Una begonia contro il melanoma, per sensibilizzare sulla diagnosi precoce e la ricerca. L’AILMAG scende in piazza sabato 8 maggio. L’iniziativa è a cura dell’Associazione italiana lotta al melanoma “Amici di Gabriella Pomposelli”, sodalizio nato su iniziativa della famiglia e di un gruppo di amici di Gabriella che, a causa di un melanoma, ha lasciato il marito e le due figlie, a soli 46 anni, nel 2017.

La sua forza d’animo ha spinto gli stessi a fare qualcosa che potesse servire a sensibilizzare le persone sull’importanza della prevenzione. Obiettivo principale dell’associazione, infatti, è proprio quello di attivare una serie di iniziative che facciano divenire la parola “prevenzione” di uso comune nel linguaggio di bambine e bambini, di donne e uomini di tutte le età.

Enjoy sun

L’appuntamento si inserisce nella campagna di sensibilizzazione Enjoy Sun. I banchetti dell’AILMAG saranno presenti sabato 8 maggio nelle piazze di: Nocera Inferiore, Nocera Superiore, Pagani, Contursi Terme, Giffoni Valle Piana, Angri, Siano, Baronissi, Castel San Giorgio, Giffoni Valle Piana e Mercato San Severino. Donando 10 euro si riceverà, insieme alla begonia, la guida EnjoySun e il fumetto della sentinella Mark. «Scegli il fiore della solidarietà e sostieni l’iniziativa sulla corretta foto-esposizione», affermano dall’Associazione.

Prevenzione trascurata

Una tematica importante da rilanciare, in quanto negli ultimi 12 mesi gli italiani hanno trascurato la prevenzione del melanoma. Si tratta del più aggressivo fra i tumori della pelle, rinviando o annullando molte visite di controllo e accertamenti. In generale, sono 7 su 10 coloro che hanno cambiato atteggiamento nei confronti della salute con l’emergenza sanitaria. Il 52% ha deciso di rimandare qualche visita e il 78% non ha ritenuto così importante fissare un appuntamento per la mappatura dei nei.

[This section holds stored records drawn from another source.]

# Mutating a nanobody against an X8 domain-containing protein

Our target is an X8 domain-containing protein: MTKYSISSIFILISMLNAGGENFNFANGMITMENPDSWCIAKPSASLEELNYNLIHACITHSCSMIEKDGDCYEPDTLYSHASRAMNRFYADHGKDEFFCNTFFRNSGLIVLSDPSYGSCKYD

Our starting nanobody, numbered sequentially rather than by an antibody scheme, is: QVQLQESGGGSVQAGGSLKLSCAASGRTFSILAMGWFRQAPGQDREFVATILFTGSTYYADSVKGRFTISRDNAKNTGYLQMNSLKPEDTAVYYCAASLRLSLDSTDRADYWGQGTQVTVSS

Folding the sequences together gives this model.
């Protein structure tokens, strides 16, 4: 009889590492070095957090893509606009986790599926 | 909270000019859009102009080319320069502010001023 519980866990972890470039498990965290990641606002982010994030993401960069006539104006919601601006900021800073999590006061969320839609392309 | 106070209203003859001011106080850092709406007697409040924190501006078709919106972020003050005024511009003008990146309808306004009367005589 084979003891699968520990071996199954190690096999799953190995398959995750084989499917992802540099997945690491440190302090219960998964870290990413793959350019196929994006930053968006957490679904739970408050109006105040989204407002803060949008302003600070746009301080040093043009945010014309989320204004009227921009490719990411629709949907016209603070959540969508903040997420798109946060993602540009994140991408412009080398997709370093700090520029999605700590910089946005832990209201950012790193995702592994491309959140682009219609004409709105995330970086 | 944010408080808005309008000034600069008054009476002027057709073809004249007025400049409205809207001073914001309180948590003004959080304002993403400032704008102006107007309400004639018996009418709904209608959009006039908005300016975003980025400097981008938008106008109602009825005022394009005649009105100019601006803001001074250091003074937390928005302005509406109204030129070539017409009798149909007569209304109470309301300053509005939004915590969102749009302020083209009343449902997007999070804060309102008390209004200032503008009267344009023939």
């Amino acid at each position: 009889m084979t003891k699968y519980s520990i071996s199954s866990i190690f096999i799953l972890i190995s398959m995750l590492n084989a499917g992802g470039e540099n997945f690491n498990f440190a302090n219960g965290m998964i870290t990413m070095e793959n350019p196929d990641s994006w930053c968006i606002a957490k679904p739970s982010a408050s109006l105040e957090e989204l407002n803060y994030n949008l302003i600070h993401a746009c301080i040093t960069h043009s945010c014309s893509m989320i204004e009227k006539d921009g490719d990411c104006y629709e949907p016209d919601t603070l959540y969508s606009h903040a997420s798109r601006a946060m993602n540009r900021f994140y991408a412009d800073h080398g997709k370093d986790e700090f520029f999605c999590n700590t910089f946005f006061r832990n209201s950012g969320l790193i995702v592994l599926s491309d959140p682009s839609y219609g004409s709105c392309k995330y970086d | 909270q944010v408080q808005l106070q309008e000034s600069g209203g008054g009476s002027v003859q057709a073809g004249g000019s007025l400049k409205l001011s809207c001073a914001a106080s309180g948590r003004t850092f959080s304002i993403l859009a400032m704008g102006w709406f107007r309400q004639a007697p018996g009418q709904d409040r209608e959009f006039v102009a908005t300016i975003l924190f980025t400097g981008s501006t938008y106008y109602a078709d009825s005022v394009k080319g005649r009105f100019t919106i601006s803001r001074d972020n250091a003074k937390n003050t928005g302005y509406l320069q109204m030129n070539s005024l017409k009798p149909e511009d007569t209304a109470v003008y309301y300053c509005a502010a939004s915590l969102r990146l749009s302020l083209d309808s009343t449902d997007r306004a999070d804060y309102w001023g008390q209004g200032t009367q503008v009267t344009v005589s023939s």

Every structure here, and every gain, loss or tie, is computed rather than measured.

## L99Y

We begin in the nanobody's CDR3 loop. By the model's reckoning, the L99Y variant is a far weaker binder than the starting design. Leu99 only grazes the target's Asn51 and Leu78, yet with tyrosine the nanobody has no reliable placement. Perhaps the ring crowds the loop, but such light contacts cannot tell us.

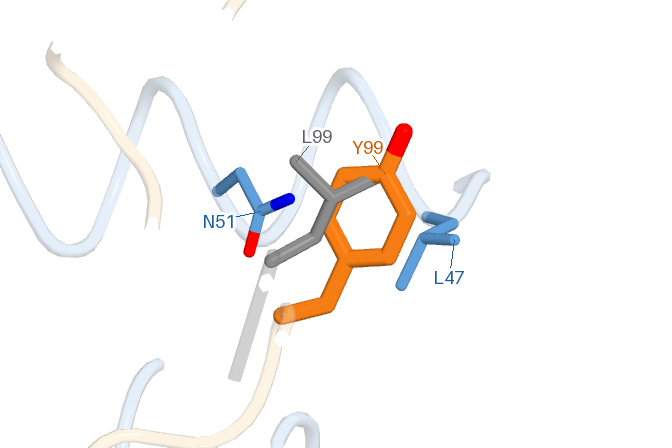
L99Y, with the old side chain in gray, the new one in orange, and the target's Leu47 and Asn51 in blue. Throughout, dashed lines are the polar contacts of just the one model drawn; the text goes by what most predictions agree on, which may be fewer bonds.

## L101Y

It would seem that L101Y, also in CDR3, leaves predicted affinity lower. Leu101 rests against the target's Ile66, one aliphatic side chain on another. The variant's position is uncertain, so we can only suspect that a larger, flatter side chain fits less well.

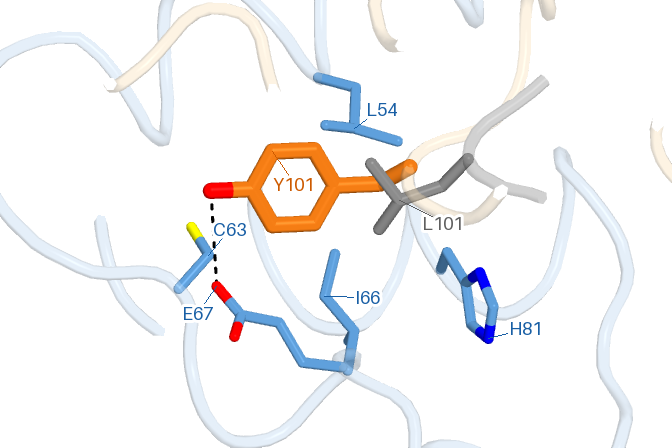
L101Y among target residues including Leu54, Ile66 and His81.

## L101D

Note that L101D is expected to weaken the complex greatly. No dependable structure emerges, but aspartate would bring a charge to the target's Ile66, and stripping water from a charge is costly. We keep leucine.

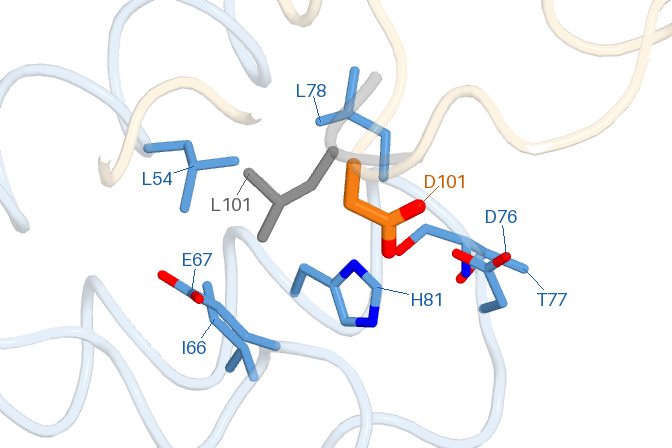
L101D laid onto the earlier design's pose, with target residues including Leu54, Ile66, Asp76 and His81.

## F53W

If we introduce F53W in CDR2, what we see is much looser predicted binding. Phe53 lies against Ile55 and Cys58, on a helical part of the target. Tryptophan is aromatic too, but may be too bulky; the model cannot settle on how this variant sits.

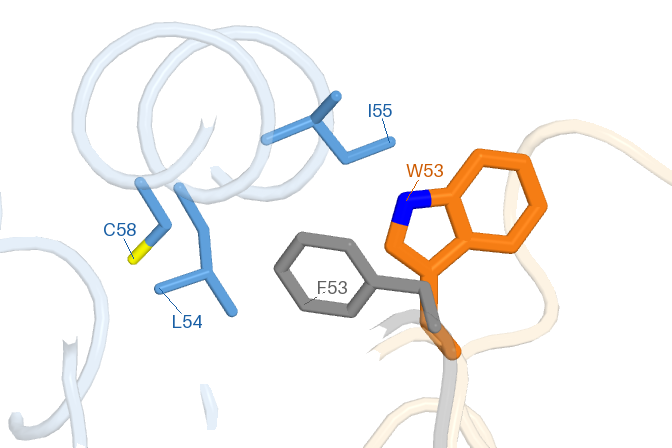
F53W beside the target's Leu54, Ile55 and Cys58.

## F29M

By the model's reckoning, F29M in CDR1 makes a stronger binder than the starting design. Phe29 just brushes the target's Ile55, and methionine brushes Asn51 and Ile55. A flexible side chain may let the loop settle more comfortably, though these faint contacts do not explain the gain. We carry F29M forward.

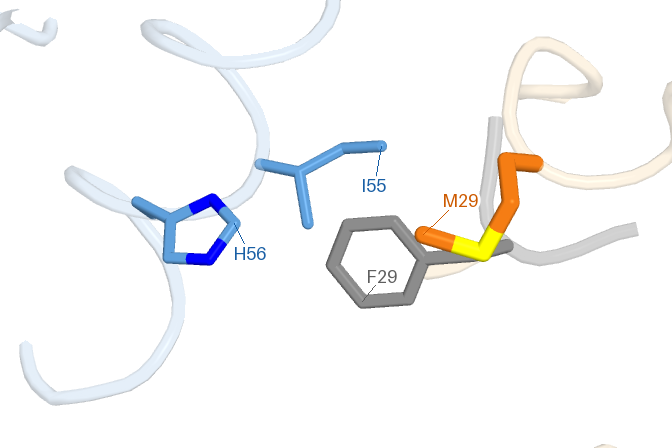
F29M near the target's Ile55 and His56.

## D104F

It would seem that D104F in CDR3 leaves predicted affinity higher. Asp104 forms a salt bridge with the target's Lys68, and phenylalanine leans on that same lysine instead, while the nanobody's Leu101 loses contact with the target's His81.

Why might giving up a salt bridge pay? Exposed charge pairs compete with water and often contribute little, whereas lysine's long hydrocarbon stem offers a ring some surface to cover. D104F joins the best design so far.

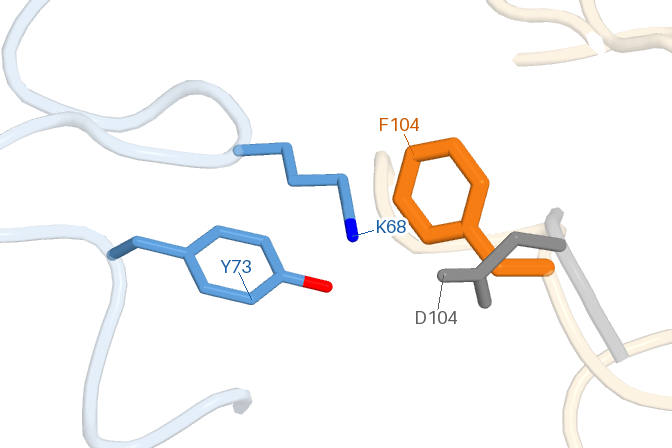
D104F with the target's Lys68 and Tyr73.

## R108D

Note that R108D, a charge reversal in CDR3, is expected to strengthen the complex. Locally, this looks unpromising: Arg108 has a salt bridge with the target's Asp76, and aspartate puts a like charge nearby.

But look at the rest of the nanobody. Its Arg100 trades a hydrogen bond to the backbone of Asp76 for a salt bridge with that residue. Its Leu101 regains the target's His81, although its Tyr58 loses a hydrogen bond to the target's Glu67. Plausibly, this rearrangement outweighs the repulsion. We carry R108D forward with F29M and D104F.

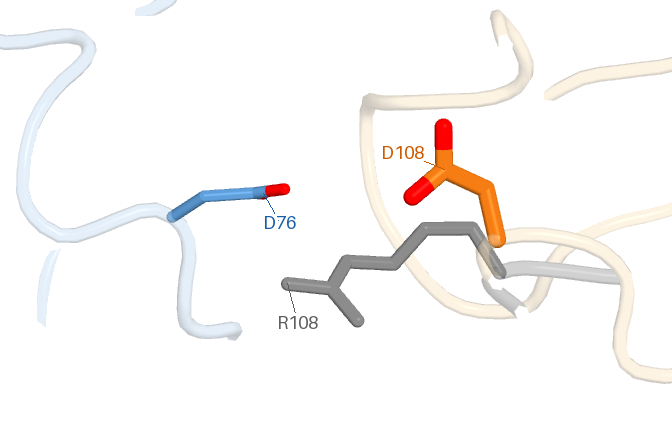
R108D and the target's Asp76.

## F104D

Solo il 7% ha pianificato nei prossimi mesi un controllo. Eppure la prevenzione rimane il primo strumento per ridurre la probabilità di sviluppare un melanoma. Nel 2020 sono circa 14.900 le nuove diagnosi, un aumento del 20% rispetto all’anno precedente.

L’indagine

La seconda edizione dell’Osservatorio “Gli Italiani e il melanoma”, indagine condotta da Doxapharma su oltre mille persone e promossa da Novartis, evidenzia una disattenzione. La quota di italiani che dichiarano di conoscere bene questo tumore, come quella di chi ritiene fondamentale la diagnosi precoce, si è ridotta di 10 punti percentuali in 12 mesi. Si è passati nel primo caso dal 33 al 24% e nel secondo dal 69 al 59%.

Scarsa attenzione allo screening

In generale, tra chi si dichiara più sensibile alla salute della pelle, è poco diffusa l’abitudine di sottoporsi regolarmente alle visite di controllo. In particolare, è alta la percentuale di uomini che non conoscono o praticano alcuna forma di prevenzione.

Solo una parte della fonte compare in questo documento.